Another cause for concern is the current fragmentary approach to the restructuring process, which defies an integral plan. Replacing houses is inadequate. In addition, the poor condition of the houses and the depreciation period (50 years) may easily lead to demolition. But generally the physical town planning and architectural interventions in the neighbourhoods are justified by the argument of solving socio-economic issues such as threats of segregation, lack of security and poverty. One of the criteria of the subsidy arrangement Investeringsbudget Stedelijke Vernieuwing ('Investment Budget Urban Renewal') for local government restructuring programmes is cultural history. Furthermore, since 2000 the arrangement requires a coherent development vision of the local authority. Central and local government increasingly are aware of the town planning and architectural qualities of post-war neighbourhoods. The housing corporations do not have this awareness yet. They consider their houses in a purely economic way: when houses are structurally of financially depreciated, they have to be replaced. The privatisation of the corporations did not encourage a sensibility for the cultural aspect. Central government would do well to increase public awareness and support and by providing instruments to local authority to more adequately include cultural history when urban restructuring plans are compiled.

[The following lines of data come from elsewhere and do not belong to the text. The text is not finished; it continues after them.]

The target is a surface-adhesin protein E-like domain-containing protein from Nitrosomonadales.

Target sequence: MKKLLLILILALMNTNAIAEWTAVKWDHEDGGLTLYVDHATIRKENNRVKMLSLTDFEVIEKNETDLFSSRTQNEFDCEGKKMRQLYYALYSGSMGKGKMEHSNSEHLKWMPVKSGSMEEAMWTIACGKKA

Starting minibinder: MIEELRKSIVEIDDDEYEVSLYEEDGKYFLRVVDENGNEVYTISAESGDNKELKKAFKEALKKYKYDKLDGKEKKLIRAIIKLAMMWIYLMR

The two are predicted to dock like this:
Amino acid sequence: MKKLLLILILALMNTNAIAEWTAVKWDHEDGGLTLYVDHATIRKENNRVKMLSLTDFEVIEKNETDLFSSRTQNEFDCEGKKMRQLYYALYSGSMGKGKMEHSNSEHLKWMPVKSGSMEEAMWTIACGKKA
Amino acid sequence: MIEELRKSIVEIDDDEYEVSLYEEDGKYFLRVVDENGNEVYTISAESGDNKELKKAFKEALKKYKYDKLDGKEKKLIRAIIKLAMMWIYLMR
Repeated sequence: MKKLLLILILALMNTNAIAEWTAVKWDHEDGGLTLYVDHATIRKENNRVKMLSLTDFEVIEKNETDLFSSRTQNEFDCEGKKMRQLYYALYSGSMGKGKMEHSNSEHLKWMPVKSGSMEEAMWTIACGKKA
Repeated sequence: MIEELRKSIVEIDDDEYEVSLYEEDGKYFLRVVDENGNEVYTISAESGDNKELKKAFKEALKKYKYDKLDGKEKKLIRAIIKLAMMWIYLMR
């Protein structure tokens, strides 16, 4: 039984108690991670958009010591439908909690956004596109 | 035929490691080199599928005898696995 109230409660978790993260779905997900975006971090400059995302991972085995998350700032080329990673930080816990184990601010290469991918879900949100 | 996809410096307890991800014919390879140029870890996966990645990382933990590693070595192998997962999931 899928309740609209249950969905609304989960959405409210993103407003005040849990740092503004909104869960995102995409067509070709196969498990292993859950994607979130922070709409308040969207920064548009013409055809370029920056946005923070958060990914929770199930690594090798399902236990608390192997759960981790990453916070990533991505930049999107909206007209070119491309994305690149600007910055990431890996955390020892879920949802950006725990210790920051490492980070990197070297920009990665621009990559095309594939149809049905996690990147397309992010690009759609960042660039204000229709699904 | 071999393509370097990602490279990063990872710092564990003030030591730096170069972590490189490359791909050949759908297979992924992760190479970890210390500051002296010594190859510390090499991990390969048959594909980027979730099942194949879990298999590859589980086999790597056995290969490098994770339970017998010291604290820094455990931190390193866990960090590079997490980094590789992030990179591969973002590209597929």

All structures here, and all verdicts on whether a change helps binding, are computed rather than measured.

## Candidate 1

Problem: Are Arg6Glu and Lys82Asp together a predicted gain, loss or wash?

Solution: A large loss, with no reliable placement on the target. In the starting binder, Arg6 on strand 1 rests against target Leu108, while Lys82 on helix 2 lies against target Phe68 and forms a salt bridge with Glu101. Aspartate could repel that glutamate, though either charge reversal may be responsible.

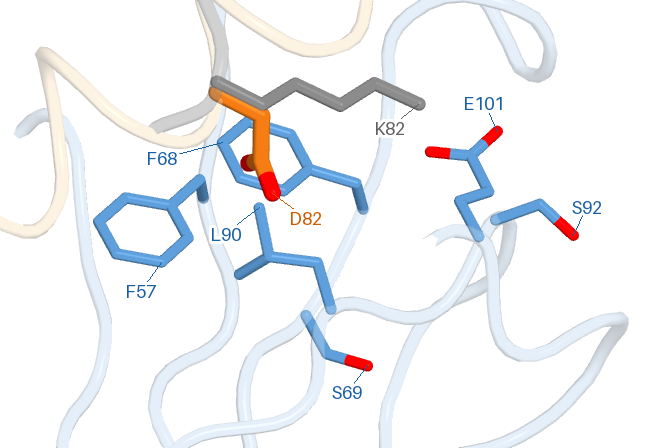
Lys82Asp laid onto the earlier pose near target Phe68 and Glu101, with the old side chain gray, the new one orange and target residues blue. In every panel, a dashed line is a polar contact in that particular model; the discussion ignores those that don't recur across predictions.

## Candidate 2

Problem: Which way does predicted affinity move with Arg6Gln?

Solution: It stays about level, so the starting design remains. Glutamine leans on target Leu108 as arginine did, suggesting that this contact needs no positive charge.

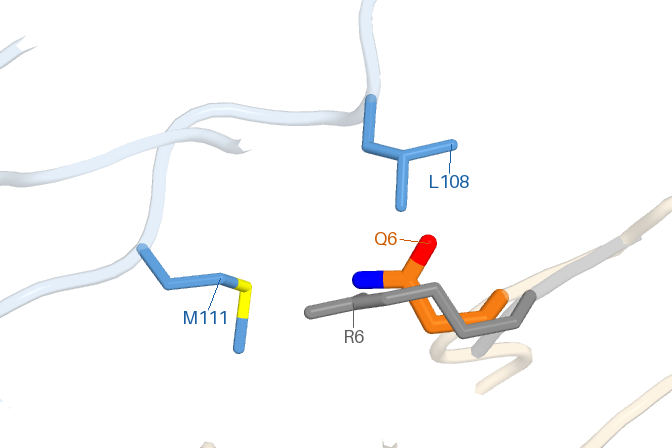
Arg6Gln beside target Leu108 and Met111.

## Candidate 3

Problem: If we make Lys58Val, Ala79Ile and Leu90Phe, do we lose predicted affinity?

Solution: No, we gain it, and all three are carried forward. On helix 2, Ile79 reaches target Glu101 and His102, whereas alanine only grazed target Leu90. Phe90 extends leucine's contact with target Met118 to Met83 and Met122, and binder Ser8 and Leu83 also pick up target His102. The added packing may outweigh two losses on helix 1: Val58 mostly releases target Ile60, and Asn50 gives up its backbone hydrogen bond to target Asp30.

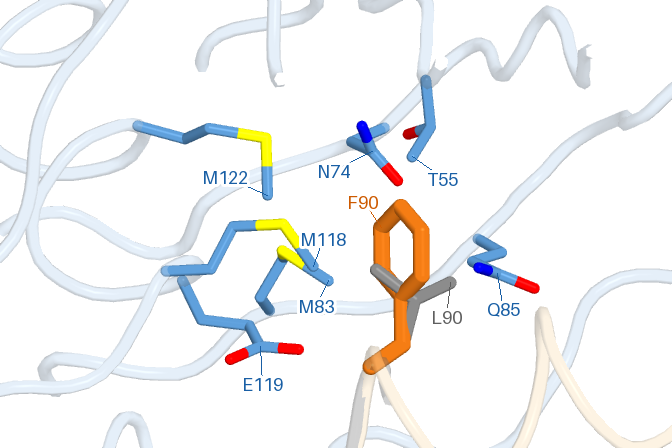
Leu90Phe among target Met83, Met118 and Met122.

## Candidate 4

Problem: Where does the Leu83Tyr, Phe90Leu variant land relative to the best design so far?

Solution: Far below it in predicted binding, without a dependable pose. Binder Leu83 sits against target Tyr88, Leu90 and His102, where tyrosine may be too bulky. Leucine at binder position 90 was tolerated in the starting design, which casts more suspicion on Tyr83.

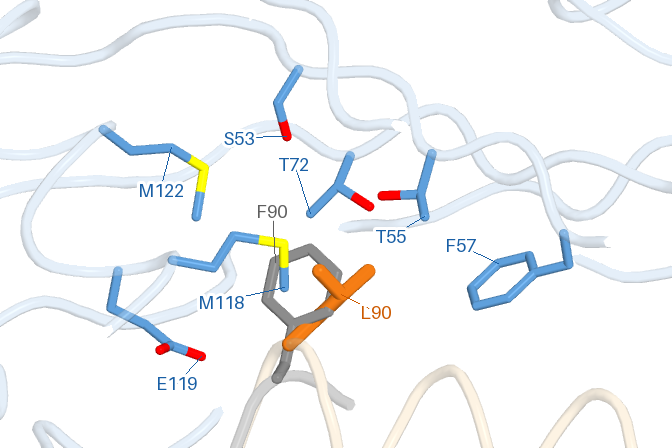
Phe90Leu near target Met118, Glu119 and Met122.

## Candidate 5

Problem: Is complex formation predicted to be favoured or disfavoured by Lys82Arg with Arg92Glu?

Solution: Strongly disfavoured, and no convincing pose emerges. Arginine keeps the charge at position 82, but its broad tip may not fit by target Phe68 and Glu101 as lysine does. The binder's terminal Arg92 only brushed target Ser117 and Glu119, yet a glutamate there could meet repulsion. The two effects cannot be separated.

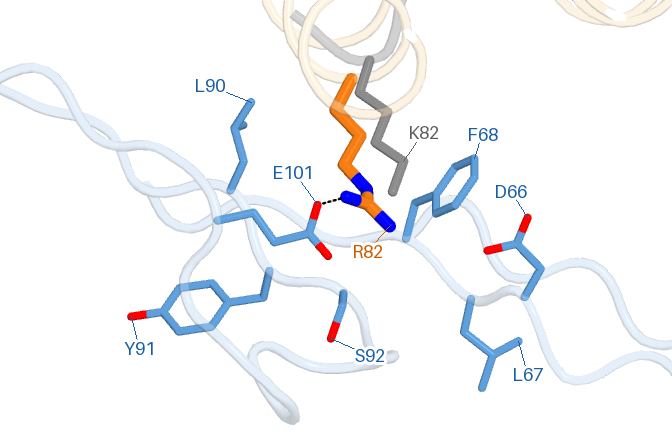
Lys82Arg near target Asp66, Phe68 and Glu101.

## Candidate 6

At this stage it would be premature to put any buildings on the monuments list or to designate protected townscapes. The Dutch law on monuments still has its limit of 50 years for listing a monument. Although the financial depreciation period tends to get shorter and shorter, the government is still convinced that a certain distance in time is needed to give a (scientific) valuation of the cultural significance of a building. The departure point in the planning document of the National Service for the Conservation of Monuments is to investigate the various categories of building types before evaluations and choices are made. A methodology has been developed on the basis of a historical town planning analysis to assist local authorities to make responsible choices with regard to a redevelopment plan. Currently the departments of Culture and Spatial Development are considering ways to integrate cultural history into restructuring programmes as from 2005.